**PROBLEM TO WORK ON:**
In the entries below, locate the line with "F60→W against target T71, T72 and F75.", then give again that line and all lines after it, exactly, with pictures omitted.

----------

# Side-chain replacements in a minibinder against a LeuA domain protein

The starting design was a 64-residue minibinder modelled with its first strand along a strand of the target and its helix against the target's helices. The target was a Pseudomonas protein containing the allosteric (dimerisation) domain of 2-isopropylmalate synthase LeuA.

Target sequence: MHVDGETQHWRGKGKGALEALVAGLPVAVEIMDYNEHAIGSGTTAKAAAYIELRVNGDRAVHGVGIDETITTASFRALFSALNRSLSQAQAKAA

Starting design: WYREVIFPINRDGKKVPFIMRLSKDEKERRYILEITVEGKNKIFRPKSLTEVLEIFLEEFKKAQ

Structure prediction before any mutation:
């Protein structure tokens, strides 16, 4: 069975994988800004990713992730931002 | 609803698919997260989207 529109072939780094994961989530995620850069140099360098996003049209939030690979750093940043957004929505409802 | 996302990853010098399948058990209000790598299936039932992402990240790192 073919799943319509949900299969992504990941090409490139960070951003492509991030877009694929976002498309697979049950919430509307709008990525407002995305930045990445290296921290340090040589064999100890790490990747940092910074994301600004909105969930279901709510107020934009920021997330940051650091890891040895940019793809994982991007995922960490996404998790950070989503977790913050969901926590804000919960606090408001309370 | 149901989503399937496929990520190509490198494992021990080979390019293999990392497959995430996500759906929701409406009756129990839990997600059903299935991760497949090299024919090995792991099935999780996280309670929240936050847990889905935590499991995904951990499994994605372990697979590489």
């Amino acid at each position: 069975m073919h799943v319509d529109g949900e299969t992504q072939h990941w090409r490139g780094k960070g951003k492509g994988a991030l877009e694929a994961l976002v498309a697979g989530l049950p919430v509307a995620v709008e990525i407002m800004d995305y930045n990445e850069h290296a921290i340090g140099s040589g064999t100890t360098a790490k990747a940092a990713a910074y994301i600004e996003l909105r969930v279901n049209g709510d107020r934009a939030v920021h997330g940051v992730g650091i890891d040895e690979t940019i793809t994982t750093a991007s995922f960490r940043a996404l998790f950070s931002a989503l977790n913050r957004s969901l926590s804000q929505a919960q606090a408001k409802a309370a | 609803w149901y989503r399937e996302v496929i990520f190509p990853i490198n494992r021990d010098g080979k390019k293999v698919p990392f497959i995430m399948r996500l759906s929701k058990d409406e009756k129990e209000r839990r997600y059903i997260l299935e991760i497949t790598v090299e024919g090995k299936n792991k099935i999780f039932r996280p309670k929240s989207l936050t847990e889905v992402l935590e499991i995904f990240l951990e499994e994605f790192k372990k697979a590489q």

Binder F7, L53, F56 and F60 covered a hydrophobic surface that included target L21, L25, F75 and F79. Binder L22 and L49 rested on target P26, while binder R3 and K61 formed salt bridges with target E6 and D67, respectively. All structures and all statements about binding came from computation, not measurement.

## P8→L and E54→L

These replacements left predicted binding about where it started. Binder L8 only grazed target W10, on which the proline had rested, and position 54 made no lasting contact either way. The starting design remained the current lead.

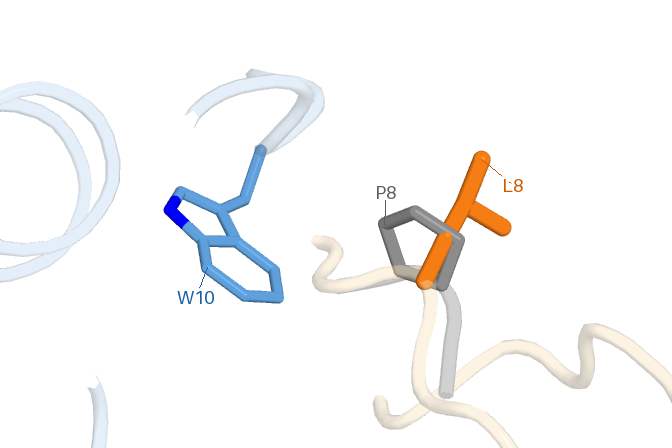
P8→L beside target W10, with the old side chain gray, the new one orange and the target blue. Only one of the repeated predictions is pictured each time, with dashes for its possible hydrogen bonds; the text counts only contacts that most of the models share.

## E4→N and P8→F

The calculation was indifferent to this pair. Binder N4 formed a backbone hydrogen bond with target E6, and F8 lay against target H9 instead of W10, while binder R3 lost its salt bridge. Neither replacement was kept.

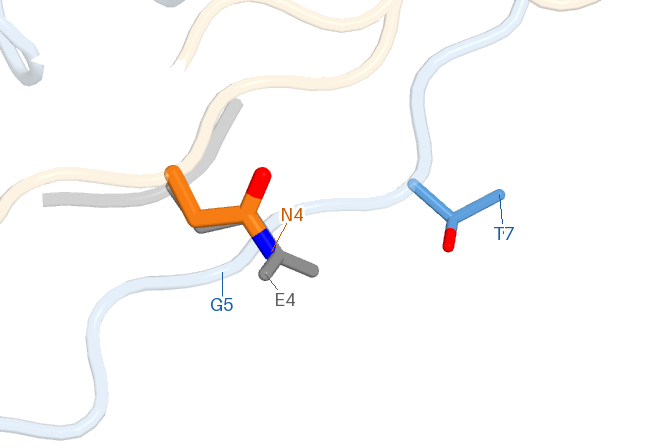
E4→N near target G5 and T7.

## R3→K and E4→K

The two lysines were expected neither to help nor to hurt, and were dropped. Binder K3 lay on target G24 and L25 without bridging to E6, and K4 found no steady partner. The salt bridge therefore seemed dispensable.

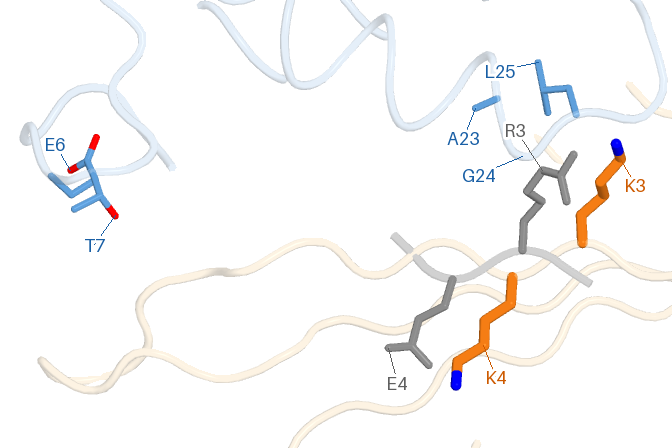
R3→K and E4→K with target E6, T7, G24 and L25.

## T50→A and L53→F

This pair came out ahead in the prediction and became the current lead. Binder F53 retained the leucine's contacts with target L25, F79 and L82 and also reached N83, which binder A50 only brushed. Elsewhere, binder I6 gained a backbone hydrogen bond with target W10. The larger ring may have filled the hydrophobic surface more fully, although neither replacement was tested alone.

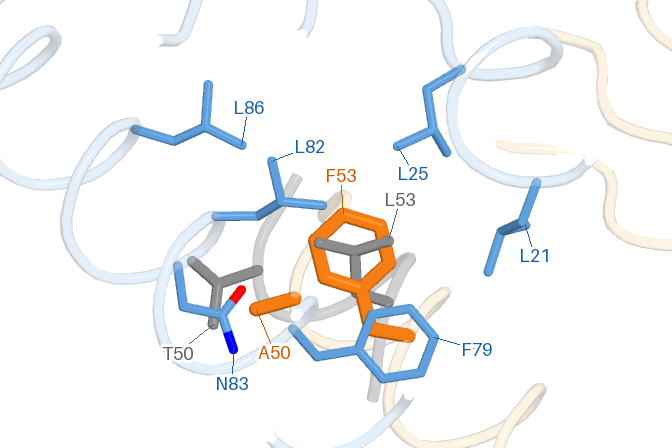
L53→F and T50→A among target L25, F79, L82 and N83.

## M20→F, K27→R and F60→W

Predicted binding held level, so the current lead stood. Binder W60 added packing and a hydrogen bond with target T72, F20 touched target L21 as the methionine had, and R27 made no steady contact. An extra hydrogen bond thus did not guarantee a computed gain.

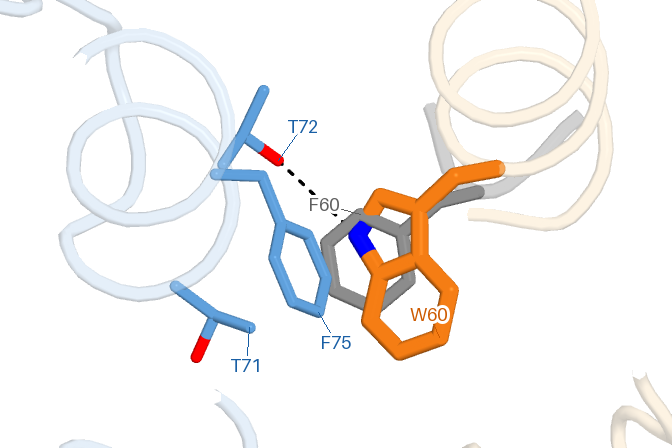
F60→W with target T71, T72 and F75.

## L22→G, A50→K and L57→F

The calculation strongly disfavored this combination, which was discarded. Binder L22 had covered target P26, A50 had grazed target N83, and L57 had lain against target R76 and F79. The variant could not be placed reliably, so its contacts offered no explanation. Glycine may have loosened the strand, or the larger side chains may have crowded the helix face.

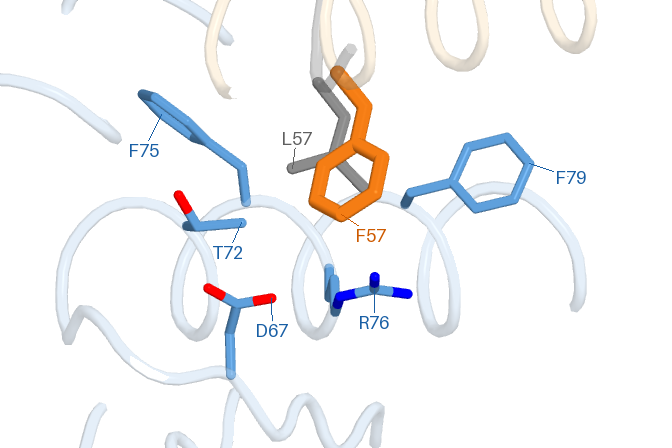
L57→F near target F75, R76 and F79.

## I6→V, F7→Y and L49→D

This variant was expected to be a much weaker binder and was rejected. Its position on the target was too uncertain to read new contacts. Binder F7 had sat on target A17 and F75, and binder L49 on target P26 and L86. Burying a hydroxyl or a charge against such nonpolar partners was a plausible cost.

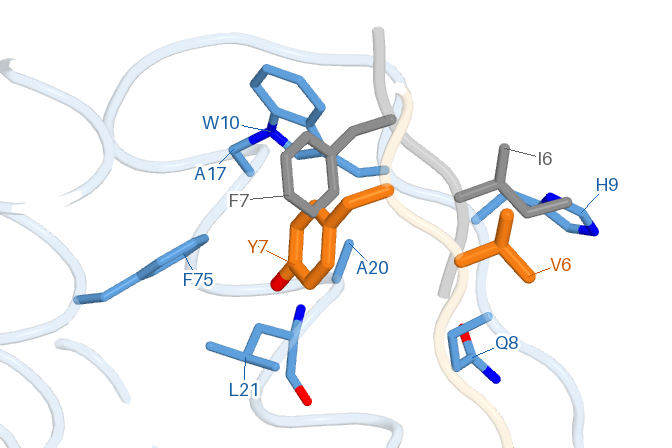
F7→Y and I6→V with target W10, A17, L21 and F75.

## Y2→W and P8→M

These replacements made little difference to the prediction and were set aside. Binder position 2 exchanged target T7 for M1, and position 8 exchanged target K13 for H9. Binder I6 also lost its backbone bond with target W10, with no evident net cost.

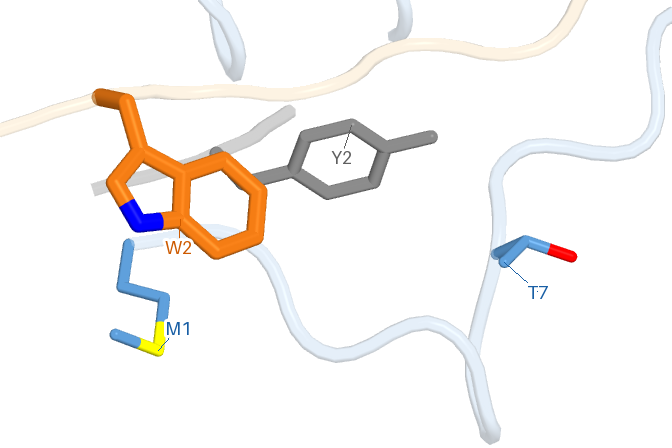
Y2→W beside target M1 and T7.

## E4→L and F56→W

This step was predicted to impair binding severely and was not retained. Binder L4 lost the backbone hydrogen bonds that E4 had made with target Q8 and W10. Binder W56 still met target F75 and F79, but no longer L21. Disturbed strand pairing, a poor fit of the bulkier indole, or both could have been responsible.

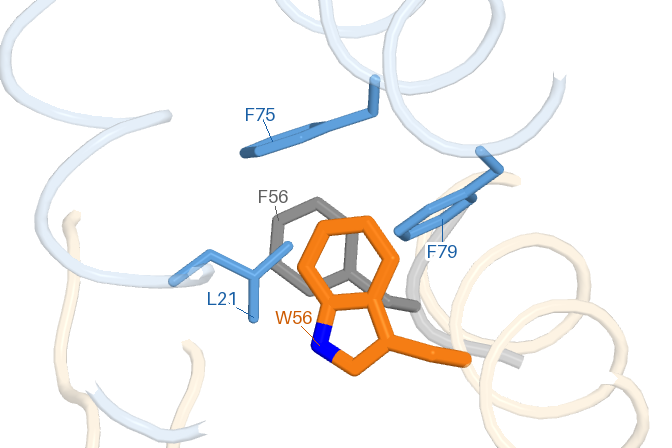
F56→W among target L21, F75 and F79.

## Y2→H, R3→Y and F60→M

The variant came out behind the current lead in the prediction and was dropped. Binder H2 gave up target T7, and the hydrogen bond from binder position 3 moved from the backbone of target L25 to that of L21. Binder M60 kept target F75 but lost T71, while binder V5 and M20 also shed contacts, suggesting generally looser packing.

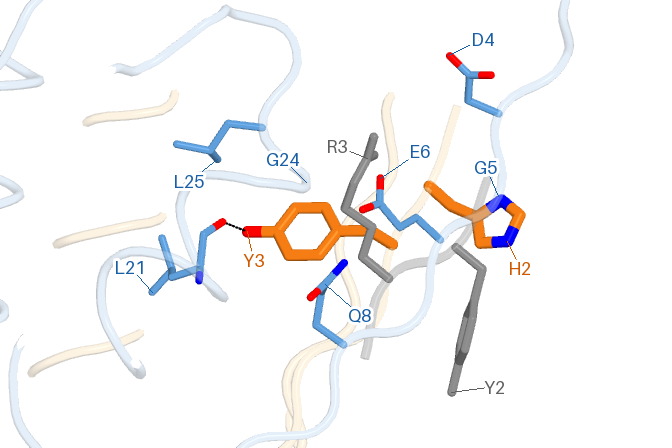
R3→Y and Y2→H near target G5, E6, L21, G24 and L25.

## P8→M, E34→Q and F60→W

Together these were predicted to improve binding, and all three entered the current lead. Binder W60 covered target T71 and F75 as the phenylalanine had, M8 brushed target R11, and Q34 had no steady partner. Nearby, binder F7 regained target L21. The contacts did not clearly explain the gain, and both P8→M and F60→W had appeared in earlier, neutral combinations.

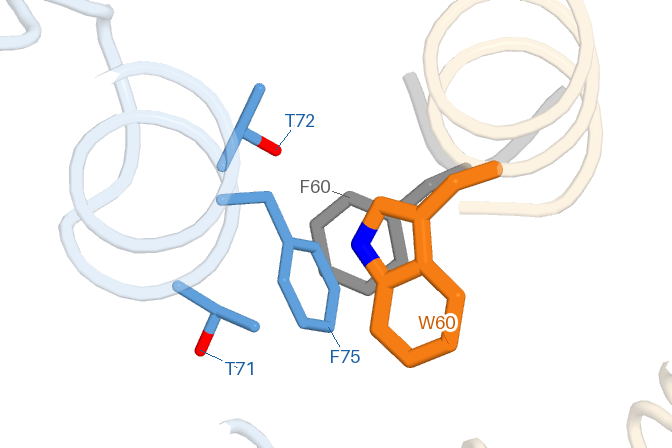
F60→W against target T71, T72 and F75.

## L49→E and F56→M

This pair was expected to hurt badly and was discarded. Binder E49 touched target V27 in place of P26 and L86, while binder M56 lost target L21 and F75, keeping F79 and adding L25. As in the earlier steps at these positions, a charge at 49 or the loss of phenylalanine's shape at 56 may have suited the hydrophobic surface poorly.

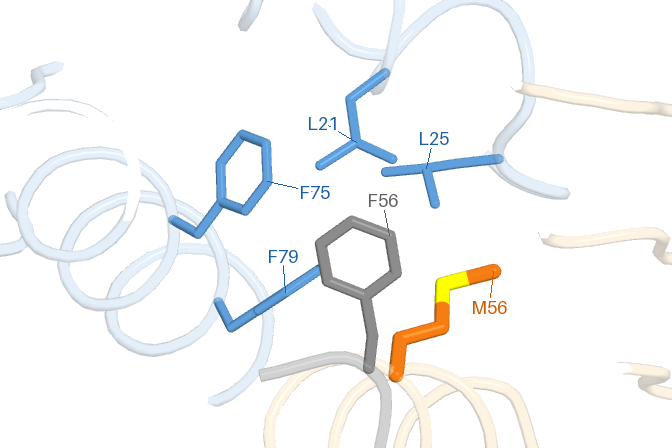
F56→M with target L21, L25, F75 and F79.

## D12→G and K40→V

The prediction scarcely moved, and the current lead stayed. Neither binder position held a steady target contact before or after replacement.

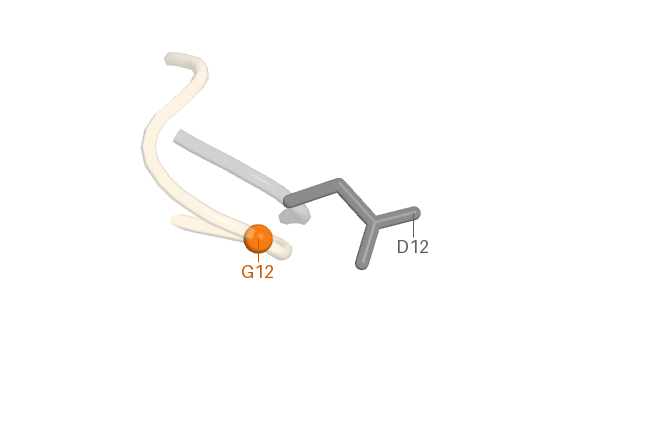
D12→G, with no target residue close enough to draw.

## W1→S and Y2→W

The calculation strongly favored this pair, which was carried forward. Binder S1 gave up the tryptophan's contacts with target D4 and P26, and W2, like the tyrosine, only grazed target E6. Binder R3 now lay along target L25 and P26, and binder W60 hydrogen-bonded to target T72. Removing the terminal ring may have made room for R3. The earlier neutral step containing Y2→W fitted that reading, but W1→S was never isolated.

----------

**REPLY:**
F60→W against target T71, T72 and F75.

## L49→E and F56→M

This pair was expected to hurt badly and was discarded. Binder E49 touched target V27 in place of P26 and L86, while binder M56 lost target L21 and F75, keeping F79 and adding L25. As in the earlier steps at these positions, a charge at 49 or the loss of phenylalanine's shape at 56 may have suited the hydrophobic surface poorly.

F56→M with target L21, L25, F75 and F79.

## D12→G and K40→V

The prediction scarcely moved, and the current lead stayed. Neither binder position held a steady target contact before or after replacement.

D12→G, with no target residue close enough to draw.

## W1→S and Y2→W

The calculation strongly favored this pair, which was carried forward. Binder S1 gave up the tryptophan's contacts with target D4 and P26, and W2, like the tyrosine, only grazed target E6. Binder R3 now lay along target L25 and P26, and binder W60 hydrogen-bonded to target T72. Removing the terminal ring may have made room for R3. The earlier neutral step containing Y2→W fitted that reading, but W1→S was never isolated.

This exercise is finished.